**How to complete this task:** Extract from the entries below, exactly as given, only the lines from the line containing "Starting minibinder, 89" to the line containing "Predicted complex (target, then", both lines included.

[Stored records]
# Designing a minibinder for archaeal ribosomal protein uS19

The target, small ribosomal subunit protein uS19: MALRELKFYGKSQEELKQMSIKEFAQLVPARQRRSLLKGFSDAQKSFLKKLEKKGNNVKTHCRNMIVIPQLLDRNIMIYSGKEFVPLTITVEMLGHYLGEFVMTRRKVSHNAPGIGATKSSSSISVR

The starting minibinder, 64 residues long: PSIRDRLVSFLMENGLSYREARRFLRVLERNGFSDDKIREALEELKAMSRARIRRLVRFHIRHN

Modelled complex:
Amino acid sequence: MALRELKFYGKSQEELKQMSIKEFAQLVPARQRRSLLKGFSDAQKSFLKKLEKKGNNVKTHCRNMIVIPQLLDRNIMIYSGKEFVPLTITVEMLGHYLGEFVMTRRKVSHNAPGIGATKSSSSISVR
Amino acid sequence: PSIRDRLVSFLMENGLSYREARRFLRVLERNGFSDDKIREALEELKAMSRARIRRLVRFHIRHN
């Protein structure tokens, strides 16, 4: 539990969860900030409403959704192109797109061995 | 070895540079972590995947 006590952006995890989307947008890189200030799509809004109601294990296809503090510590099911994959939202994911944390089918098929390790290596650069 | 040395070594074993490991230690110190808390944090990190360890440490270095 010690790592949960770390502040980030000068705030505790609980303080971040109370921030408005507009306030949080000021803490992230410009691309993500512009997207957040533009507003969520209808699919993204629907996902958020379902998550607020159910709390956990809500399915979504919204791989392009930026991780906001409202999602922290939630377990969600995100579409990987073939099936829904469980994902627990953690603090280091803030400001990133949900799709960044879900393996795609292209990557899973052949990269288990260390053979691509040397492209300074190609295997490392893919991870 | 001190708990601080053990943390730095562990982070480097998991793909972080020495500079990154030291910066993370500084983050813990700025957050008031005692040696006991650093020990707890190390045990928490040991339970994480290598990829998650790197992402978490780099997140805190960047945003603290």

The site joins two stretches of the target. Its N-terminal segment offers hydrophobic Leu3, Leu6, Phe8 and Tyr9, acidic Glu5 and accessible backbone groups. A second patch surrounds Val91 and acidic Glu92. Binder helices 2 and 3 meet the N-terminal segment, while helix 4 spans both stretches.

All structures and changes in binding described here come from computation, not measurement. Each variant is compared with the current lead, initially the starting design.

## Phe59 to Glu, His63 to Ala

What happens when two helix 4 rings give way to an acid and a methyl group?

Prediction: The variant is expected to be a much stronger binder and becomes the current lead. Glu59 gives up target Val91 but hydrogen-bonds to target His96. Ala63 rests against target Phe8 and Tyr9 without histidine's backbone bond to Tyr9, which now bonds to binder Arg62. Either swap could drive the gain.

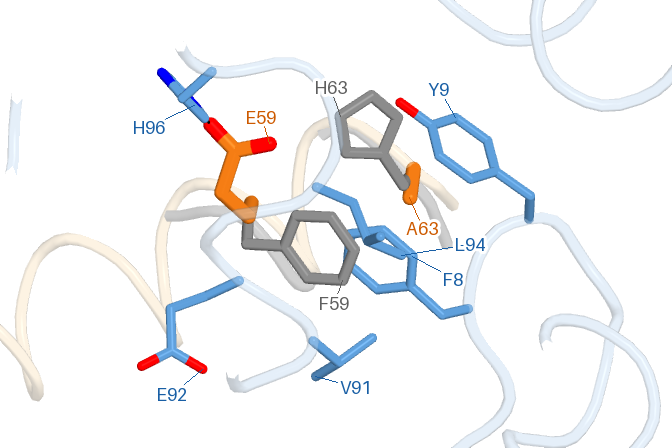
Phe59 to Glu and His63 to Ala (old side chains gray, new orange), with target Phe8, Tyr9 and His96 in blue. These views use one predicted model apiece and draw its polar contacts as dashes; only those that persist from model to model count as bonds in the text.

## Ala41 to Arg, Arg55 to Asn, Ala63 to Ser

* * *

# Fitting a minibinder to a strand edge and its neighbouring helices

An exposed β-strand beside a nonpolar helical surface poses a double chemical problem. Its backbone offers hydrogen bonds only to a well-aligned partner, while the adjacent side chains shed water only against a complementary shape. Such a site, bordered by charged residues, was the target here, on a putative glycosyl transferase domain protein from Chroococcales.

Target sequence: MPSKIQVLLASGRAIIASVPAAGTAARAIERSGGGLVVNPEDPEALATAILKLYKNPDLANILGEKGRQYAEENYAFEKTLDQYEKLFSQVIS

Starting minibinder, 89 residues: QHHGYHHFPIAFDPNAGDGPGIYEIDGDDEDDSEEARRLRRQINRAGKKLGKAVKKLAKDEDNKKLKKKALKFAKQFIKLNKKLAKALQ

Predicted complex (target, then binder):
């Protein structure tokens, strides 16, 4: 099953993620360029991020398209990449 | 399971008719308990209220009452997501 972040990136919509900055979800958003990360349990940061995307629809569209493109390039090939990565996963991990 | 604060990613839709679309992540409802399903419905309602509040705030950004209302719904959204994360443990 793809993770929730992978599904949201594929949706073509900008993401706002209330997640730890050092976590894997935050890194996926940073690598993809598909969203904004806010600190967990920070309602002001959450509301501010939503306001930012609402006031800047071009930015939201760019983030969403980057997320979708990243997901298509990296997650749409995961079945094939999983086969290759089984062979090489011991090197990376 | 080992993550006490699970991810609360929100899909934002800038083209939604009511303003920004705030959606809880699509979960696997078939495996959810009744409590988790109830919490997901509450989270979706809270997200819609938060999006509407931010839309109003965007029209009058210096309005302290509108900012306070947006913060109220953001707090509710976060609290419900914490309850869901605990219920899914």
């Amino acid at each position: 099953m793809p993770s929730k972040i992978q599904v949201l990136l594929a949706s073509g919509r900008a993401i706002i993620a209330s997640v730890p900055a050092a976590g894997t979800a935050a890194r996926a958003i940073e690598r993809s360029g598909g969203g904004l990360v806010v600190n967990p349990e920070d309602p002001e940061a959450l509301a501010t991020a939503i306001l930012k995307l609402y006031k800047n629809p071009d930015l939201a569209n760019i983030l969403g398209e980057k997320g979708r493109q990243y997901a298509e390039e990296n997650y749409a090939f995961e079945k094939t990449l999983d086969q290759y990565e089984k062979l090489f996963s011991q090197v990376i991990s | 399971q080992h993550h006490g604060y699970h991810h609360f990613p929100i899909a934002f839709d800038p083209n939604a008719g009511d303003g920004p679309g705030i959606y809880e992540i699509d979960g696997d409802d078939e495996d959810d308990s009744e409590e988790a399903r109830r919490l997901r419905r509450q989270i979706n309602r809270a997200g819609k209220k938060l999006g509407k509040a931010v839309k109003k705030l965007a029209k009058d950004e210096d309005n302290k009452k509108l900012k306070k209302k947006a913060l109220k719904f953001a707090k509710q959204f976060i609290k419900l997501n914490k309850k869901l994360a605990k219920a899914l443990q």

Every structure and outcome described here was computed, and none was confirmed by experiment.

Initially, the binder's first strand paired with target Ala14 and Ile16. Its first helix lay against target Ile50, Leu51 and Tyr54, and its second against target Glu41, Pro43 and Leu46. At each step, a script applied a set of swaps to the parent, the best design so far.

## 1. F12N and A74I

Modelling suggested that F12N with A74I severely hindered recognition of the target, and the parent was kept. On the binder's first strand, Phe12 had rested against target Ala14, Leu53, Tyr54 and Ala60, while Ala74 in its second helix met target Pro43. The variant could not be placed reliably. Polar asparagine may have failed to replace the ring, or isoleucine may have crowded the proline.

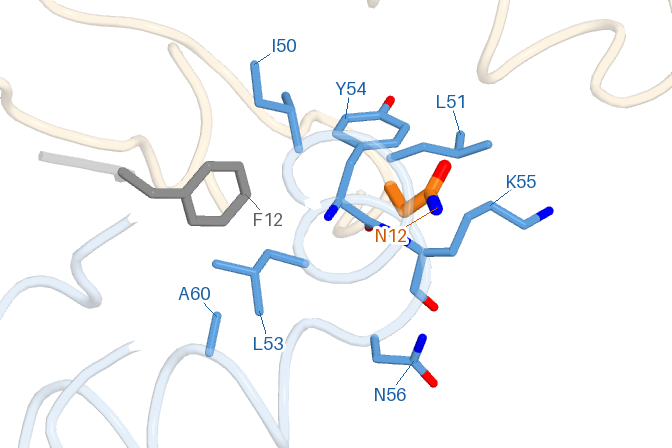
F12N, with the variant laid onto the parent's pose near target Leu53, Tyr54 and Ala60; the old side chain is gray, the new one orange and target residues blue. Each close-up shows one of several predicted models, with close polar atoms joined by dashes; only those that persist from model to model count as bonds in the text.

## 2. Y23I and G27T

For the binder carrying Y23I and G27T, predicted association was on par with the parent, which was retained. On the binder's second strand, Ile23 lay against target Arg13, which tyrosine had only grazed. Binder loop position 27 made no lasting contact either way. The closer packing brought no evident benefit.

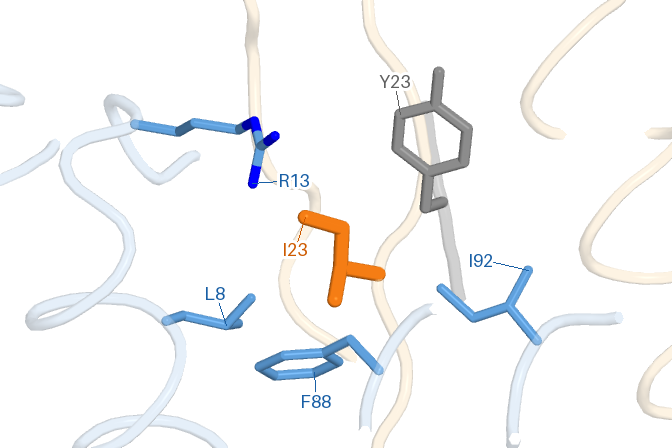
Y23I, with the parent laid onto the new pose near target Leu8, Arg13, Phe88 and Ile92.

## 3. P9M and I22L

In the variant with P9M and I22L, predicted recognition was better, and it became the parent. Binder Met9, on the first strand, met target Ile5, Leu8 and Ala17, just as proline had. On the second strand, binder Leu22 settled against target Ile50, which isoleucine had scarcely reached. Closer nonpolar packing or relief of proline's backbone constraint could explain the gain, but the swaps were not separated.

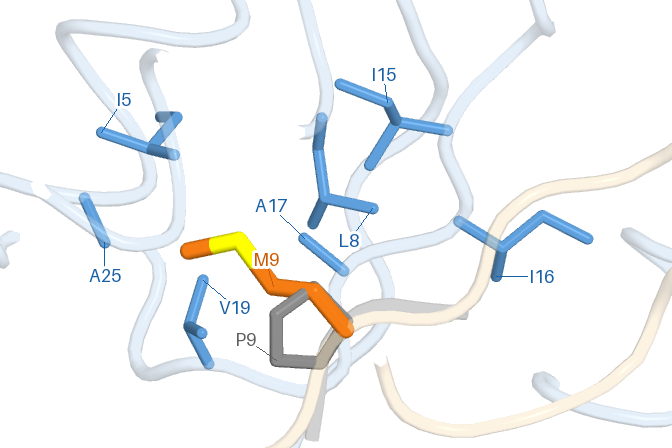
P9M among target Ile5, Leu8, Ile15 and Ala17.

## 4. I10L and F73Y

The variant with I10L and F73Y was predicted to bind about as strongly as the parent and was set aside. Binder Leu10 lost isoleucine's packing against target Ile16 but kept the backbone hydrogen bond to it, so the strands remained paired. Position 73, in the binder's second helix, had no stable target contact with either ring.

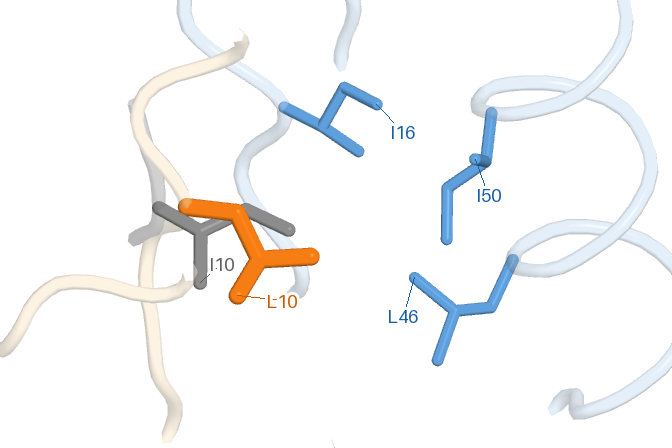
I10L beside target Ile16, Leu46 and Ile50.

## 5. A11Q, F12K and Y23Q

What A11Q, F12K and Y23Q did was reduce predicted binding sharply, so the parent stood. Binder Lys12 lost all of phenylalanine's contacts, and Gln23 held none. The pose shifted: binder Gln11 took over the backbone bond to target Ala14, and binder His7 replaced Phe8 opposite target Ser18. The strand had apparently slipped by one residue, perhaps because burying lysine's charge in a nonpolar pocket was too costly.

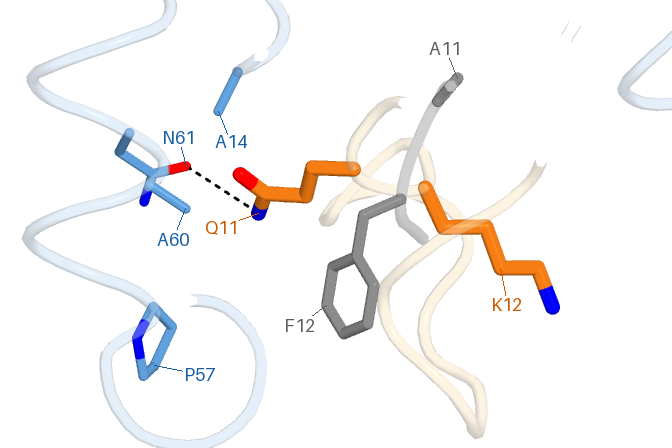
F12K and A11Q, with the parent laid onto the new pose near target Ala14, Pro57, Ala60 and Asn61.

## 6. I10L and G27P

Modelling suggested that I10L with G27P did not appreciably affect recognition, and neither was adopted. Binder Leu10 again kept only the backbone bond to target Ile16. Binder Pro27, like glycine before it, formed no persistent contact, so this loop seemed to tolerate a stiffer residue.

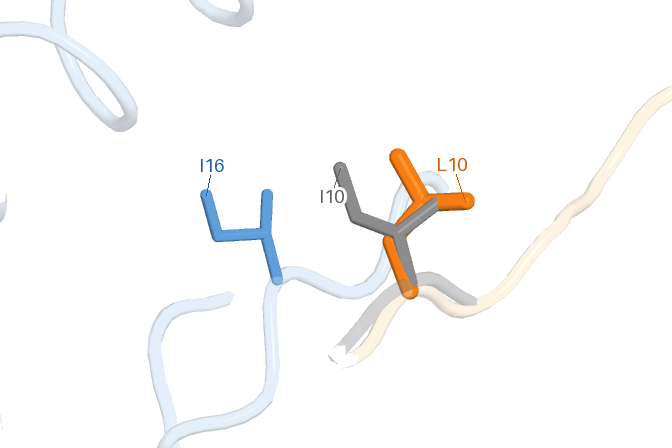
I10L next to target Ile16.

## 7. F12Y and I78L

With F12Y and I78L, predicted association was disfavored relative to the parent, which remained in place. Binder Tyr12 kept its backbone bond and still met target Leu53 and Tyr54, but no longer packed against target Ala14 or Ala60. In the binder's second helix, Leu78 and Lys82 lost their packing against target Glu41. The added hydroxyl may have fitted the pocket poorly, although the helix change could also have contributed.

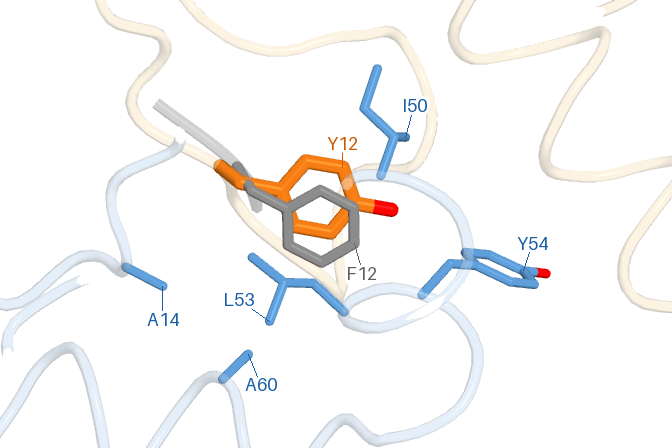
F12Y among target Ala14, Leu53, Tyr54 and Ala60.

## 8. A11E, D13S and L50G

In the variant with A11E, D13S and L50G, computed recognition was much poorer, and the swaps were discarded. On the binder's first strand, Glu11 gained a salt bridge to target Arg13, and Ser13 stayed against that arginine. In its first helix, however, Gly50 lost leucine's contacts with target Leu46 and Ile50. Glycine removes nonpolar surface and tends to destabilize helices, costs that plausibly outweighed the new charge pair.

**Result of this exercise:**
Starting minibinder, 89 residues: QHHGYHHFPIAFDPNAGDGPGIYEIDGDDEDDSEEARRLRRQINRAGKKLGKAVKKLAKDEDNKKLKKKALKFAKQFIKLNKKLAKALQ

Predicted complex (target, then binder):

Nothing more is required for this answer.